Dataset records =>
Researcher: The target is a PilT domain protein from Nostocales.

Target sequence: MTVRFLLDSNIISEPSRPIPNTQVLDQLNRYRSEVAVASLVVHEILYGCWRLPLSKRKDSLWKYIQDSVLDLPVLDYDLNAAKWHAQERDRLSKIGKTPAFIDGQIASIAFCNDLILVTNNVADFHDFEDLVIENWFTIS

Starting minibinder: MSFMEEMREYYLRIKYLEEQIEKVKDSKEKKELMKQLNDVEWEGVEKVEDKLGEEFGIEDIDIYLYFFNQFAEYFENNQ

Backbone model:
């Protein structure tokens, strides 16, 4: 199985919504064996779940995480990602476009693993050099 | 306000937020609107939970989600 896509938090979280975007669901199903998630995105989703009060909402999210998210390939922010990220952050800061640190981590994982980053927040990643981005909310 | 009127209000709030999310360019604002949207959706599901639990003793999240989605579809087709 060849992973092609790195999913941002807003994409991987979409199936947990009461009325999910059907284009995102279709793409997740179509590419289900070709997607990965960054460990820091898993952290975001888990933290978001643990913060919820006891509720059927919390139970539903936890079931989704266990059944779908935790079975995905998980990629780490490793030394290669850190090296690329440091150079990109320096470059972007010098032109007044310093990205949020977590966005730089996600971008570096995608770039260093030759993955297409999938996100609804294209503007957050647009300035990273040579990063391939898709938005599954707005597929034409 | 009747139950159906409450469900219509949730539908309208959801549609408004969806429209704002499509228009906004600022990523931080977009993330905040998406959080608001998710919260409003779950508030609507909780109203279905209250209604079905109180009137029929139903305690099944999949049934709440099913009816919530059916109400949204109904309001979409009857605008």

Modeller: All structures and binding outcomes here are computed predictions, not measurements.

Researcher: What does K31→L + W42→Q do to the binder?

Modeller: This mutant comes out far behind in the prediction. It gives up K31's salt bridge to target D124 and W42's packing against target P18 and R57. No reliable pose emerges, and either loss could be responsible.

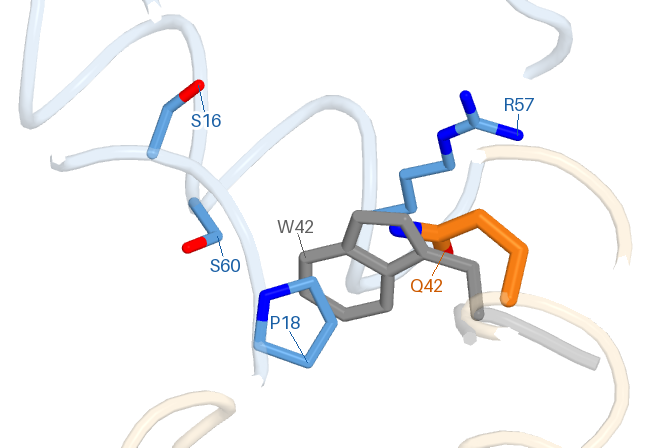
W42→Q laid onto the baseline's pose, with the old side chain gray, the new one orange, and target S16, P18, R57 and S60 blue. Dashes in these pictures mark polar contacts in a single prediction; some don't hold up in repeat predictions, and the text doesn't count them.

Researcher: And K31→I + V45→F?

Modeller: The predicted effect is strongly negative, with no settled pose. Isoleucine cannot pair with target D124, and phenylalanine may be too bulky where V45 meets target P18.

Exercise goal =>
Starting with the line that has "Researcher: What does" and going on through the line that has "W42→Q laid onto", transcribe the records above exactly, but skip the pictures.

Solution to the exercise =>
Researcher: What does K31→L + W42→Q do to the binder?

Modeller: This mutant comes out far behind in the prediction. It gives up K31's salt bridge to target D124 and W42's packing against target P18 and R57. No reliable pose emerges, and either loss could be responsible.

W42→Q laid onto the baseline's pose, with the old side chain gray, the new one orange, and target S16, P18, R57 and S60 blue. Dashes in these pictures mark polar contacts in a single prediction; some don't hold up in repeat predictions, and the text doesn't count them.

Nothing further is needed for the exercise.